● **WHAT TO DO**
Below are the entries. Print only the lines starting at the one with "Ile71Met/Val73Tyr near target" and ending at the one with "Leu55His with target", exactly, with no pictures.

● **SUPPLIED MATERIAL**
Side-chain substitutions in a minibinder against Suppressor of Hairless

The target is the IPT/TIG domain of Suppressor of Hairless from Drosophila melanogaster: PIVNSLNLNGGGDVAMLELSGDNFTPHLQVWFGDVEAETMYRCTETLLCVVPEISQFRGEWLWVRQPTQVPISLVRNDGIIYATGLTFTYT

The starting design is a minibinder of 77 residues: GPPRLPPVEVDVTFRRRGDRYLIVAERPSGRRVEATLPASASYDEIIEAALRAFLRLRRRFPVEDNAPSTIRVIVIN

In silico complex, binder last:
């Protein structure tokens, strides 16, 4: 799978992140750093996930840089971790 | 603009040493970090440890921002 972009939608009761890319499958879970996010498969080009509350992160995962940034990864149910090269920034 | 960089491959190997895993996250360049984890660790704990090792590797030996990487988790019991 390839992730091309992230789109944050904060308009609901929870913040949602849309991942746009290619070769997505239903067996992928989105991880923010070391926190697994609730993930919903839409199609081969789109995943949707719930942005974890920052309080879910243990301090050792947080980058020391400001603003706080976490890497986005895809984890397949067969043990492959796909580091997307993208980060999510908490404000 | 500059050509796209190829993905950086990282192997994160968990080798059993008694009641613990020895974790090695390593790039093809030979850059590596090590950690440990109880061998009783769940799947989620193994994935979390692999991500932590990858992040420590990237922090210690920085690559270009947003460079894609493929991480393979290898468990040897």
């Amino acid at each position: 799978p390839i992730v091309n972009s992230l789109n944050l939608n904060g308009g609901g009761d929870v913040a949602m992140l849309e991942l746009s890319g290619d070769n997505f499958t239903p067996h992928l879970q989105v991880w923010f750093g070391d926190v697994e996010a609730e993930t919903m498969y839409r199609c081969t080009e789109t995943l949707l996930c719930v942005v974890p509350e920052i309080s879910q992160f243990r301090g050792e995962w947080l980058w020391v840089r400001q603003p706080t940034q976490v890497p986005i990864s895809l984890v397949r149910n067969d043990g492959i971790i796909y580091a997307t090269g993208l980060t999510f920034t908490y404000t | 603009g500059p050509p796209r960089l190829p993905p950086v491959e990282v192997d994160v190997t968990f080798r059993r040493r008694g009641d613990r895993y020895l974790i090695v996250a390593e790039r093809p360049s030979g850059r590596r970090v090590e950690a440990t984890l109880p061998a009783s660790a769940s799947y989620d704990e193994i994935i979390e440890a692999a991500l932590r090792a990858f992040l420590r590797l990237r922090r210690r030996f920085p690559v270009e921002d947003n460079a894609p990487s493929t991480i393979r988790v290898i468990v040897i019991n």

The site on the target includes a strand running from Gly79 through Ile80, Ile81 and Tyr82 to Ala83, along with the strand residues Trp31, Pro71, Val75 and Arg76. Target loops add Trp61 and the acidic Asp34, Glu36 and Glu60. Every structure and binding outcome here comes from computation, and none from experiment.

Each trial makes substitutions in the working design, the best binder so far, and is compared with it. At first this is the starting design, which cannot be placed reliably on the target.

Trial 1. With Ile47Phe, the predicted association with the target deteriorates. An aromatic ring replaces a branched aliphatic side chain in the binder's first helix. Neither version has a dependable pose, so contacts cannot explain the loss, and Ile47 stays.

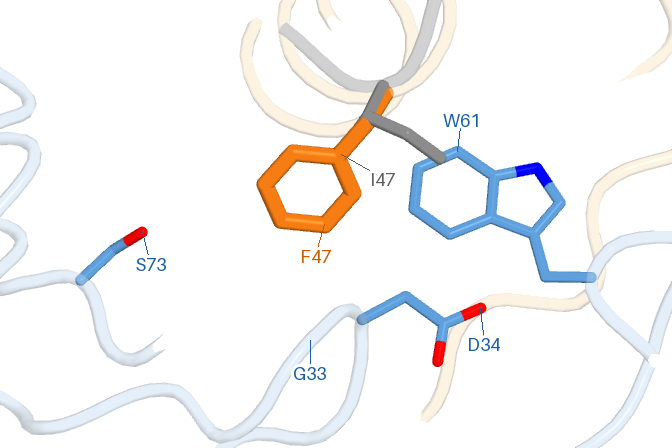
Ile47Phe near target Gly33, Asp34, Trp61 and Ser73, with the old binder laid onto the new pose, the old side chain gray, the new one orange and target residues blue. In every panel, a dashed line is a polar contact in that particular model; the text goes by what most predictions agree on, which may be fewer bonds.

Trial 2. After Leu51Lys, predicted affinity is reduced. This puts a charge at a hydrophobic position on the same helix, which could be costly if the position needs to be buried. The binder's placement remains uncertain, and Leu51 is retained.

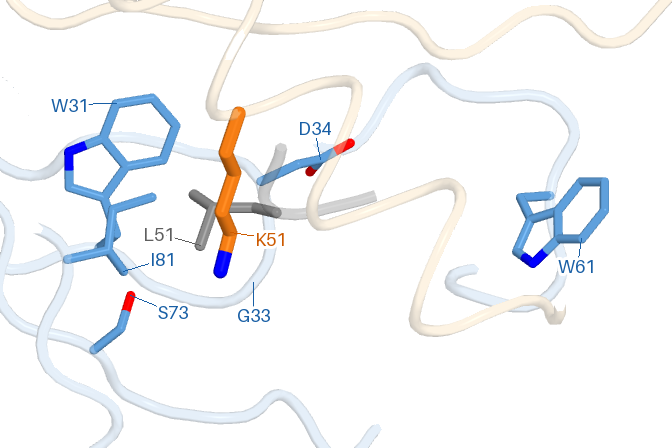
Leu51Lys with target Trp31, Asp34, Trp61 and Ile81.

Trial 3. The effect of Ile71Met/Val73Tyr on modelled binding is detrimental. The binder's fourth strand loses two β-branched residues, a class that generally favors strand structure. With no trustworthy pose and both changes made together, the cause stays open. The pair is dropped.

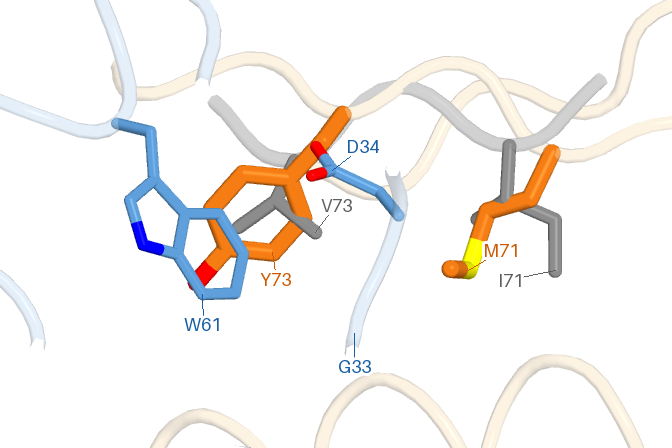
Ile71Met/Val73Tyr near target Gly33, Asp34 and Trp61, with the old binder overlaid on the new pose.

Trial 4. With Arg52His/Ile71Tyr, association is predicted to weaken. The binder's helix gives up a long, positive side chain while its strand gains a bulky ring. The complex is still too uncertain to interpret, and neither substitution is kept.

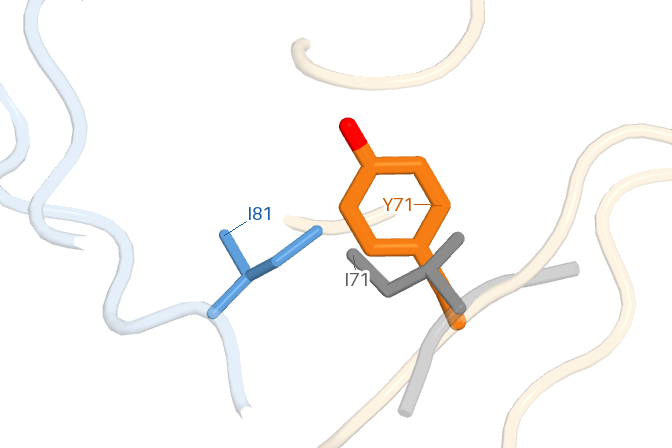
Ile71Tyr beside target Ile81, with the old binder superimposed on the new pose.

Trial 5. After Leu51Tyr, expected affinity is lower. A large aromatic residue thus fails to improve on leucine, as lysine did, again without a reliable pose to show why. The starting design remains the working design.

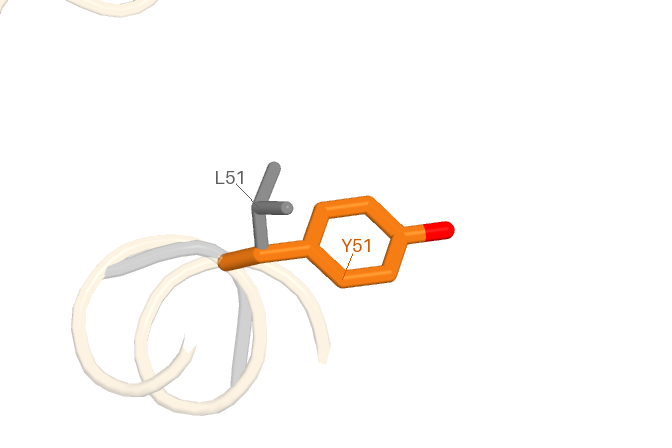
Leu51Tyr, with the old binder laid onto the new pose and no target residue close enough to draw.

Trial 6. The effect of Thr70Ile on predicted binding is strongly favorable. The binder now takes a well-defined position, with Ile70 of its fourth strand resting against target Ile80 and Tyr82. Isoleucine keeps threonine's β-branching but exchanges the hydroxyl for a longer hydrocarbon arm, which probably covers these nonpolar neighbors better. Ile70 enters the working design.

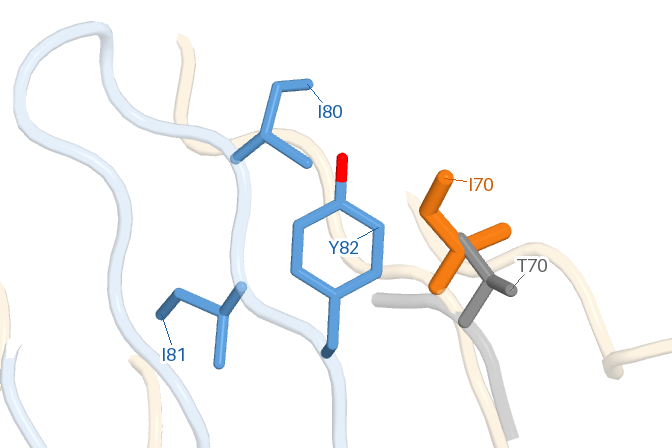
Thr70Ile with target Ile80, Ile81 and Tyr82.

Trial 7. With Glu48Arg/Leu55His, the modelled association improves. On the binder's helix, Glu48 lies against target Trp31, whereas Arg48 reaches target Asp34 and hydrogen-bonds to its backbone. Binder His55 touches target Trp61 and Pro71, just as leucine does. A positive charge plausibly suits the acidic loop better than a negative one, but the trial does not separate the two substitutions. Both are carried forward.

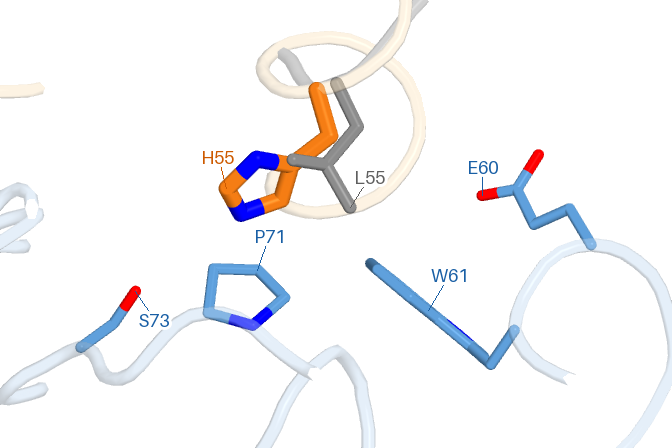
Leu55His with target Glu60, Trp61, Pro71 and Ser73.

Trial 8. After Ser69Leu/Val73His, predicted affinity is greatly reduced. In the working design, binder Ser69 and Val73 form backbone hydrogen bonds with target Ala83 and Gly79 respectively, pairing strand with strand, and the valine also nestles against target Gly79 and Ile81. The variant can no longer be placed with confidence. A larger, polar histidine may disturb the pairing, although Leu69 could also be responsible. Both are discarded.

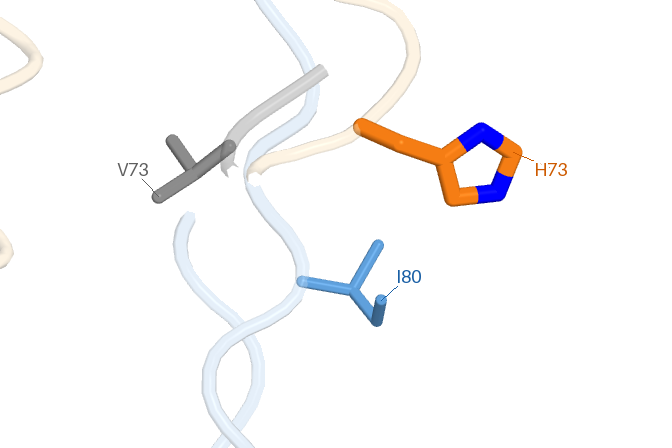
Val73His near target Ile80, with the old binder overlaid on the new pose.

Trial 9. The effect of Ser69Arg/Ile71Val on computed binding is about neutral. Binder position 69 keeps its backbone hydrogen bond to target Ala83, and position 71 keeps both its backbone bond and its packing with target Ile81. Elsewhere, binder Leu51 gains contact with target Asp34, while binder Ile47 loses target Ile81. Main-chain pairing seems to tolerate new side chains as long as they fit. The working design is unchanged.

● **PROBLEM SOLUTION**
Ile71Met/Val73Tyr near target Gly33, Asp34 and Trp61, with the old binder overlaid on the new pose.

Trial 4. With Arg52His/Ile71Tyr, association is predicted to weaken. The binder's helix gives up a long, positive side chain while its strand gains a bulky ring. The complex is still too uncertain to interpret, and neither substitution is kept.

Ile71Tyr beside target Ile81, with the old binder superimposed on the new pose.

Trial 5. After Leu51Tyr, expected affinity is lower. A large aromatic residue thus fails to improve on leucine, as lysine did, again without a reliable pose to show why. The starting design remains the working design.

Leu51Tyr, with the old binder laid onto the new pose and no target residue close enough to draw.

Trial 6. The effect of Thr70Ile on predicted binding is strongly favorable. The binder now takes a well-defined position, with Ile70 of its fourth strand resting against target Ile80 and Tyr82. Isoleucine keeps threonine's β-branching but exchanges the hydroxyl for a longer hydrocarbon arm, which probably covers these nonpolar neighbors better. Ile70 enters the working design.

Thr70Ile with target Ile80, Ile81 and Tyr82.

Trial 7. With Glu48Arg/Leu55His, the modelled association improves. On the binder's helix, Glu48 lies against target Trp31, whereas Arg48 reaches target Asp34 and hydrogen-bonds to its backbone. Binder His55 touches target Trp61 and Pro71, just as leucine does. A positive charge plausibly suits the acidic loop better than a negative one, but the trial does not separate the two substitutions. Both are carried forward.

Leu55His with target Glu60, Trp61, Pro71 and Ser73.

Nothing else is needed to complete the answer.